Making equipment for para-athletes more accessible
The equipment aspect of para-athletics will always be on top of Masters’ mind. So much that she already has a plan – one that obviously involves coffee – to create more opportunities for disabled youth to try sports.
“One of the things I wish people knew about Paralympic sport is just the equipment side of it and how hard it is just to even try a sport,” said Masters.
Masters’ ski cost $ 5,000. It is made to her own height and weight and foot size. Her sponsors di lei and the US Olympic and Paralympic Committee help allay equipment and training costs, but Masters remembers living out of her car earlier in her career to save money for custom skis.
“What a lot of people don’t realize is – I’ve broken my sis ski multiple times,” Masters said. “And it’s not just, go back and get a new one. You have to pay all over again. A lot of times, it’s custom-made.”
Masters has partnered with another sponsor, The Hartford, and its “Ability Equipped” program that gifts disabled children equipment to try sports. Last year, she surprised 22-year-old Keegan Moreau with her own custom-made skis.
“I loved seeing the passion (she had) about her sport, alpine skiing,” Masters said. “I wish I had as much guts as she does to go down the hill. I like to control my own destiny going up the hill.”
To Masters’ surprise, Moreau knew who she was.
“It’s so strange to think of yourself as an inspiration for someone,” she said. “I’m just living a life where I wish I had that person to look up to, where I wish I could see someone who looks like me or identify with. Like, ‘Oh, she has no legs. I can be an athlete . I can do all of these things. ‘ ”
In the “Masters” plan, she wants to operate a mobile coffee shop that drives across the country.

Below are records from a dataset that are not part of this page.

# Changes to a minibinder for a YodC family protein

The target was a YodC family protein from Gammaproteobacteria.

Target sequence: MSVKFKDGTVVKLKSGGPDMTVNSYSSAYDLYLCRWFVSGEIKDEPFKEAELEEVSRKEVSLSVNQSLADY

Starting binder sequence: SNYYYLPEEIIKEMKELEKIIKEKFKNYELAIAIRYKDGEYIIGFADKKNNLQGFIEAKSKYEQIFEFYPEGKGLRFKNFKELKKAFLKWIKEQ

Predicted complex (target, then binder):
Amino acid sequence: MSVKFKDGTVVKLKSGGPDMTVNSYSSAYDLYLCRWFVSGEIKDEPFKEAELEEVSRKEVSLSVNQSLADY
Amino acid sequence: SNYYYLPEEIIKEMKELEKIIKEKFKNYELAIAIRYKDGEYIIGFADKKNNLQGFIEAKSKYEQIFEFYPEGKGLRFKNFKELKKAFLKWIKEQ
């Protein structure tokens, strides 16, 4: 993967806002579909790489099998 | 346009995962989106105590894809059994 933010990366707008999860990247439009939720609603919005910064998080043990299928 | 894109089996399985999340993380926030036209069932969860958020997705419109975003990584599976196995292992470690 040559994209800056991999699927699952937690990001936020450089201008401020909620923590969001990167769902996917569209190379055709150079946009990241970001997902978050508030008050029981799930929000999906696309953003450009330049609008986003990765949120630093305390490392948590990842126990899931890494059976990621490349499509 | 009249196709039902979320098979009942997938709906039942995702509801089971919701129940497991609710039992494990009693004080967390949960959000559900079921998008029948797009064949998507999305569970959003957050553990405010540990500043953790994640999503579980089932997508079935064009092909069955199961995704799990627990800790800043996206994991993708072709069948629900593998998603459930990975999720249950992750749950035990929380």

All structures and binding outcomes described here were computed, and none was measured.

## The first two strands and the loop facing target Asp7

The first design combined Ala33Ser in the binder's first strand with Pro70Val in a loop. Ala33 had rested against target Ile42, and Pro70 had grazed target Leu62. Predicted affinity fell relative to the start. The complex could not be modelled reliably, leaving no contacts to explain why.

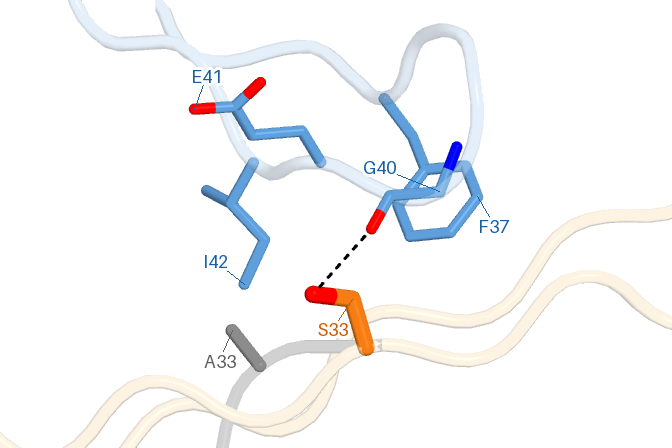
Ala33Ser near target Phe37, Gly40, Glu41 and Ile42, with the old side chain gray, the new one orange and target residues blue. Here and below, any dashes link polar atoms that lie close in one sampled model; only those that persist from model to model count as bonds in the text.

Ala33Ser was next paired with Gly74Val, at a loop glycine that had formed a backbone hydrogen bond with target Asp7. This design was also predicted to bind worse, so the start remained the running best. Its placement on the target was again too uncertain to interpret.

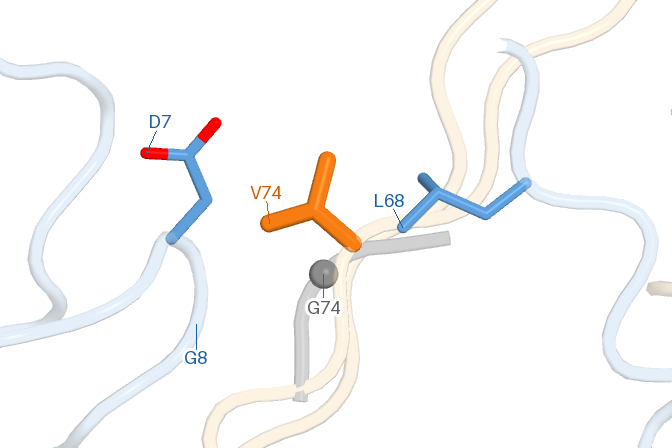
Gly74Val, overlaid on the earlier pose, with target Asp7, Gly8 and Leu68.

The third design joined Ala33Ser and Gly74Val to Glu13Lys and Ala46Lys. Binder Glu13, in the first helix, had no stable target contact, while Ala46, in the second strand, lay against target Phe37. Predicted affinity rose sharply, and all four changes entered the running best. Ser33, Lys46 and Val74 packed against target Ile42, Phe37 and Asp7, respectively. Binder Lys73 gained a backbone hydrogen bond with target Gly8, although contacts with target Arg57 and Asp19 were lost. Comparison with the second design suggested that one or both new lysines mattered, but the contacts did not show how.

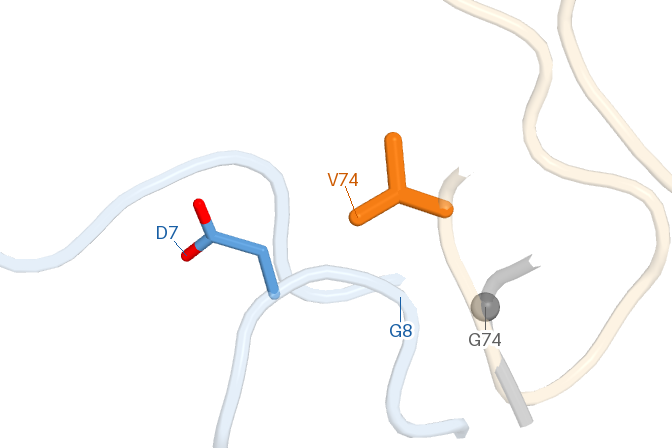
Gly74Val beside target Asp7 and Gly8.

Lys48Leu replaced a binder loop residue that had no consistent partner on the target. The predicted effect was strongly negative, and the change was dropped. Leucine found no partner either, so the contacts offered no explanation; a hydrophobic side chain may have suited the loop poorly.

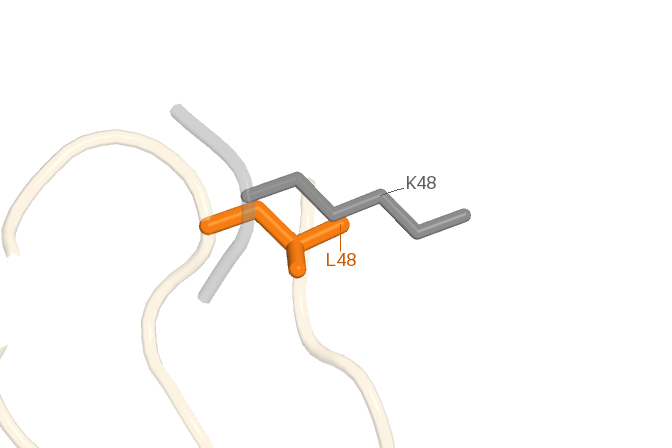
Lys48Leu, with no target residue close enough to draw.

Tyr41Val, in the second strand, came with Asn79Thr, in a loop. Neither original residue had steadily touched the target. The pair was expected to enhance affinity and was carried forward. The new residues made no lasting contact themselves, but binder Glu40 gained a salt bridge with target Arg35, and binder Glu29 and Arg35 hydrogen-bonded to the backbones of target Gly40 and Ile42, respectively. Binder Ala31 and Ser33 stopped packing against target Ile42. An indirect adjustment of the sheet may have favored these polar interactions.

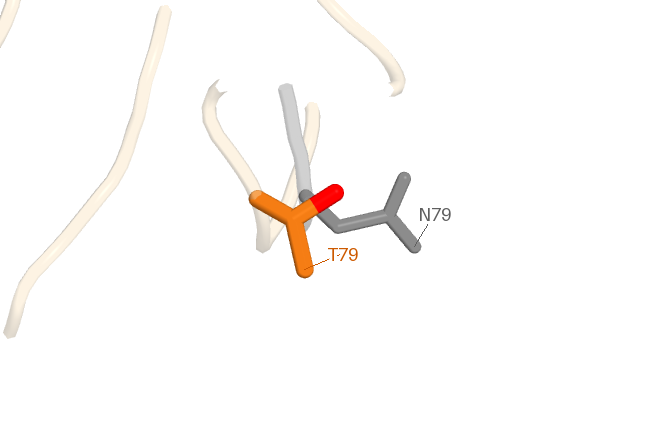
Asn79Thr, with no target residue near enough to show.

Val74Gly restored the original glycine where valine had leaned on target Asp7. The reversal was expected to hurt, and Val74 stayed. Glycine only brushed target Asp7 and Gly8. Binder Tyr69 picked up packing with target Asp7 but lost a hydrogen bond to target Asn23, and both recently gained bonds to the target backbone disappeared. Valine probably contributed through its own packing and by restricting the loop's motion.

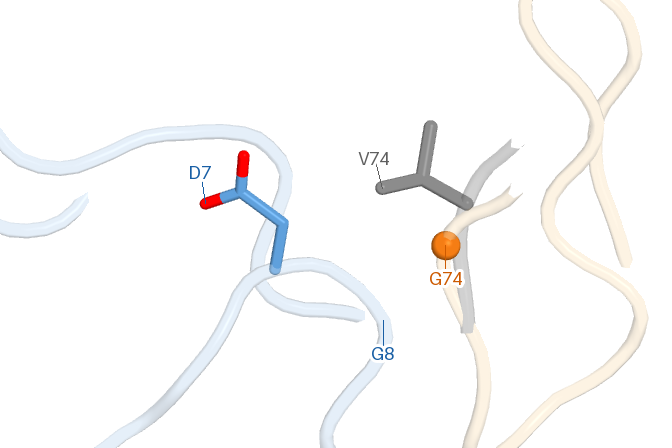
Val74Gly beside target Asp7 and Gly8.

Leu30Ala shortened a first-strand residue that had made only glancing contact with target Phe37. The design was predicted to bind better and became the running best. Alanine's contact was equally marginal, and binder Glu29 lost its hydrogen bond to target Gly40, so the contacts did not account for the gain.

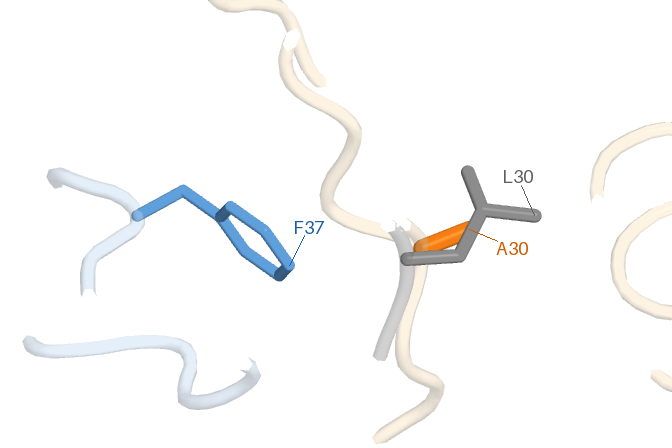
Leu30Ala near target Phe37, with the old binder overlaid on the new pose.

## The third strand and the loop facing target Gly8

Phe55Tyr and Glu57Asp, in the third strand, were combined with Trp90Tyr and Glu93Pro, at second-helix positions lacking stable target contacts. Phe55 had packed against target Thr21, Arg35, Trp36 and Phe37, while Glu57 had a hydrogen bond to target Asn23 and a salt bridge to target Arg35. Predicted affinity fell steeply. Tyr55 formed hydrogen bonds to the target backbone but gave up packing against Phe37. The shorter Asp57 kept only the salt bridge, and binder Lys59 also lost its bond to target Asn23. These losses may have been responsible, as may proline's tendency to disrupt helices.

The business would donate a portion of the profits to a local Paralympic program or athlete, Masters said.
Masters fell in love with coffee – particularly going home smelling like a roastery – while working at Starbucks in her native Louisville, Kentucky as a teenager.
“When someone says they don’t like coffee, I firmly believe they haven’t had the right cup of coffee, or made the right way,” Masters said.
As for the hot vs. iced debate, Masters is neutral.
She likes both – just like a dual-Paralympics athlete would.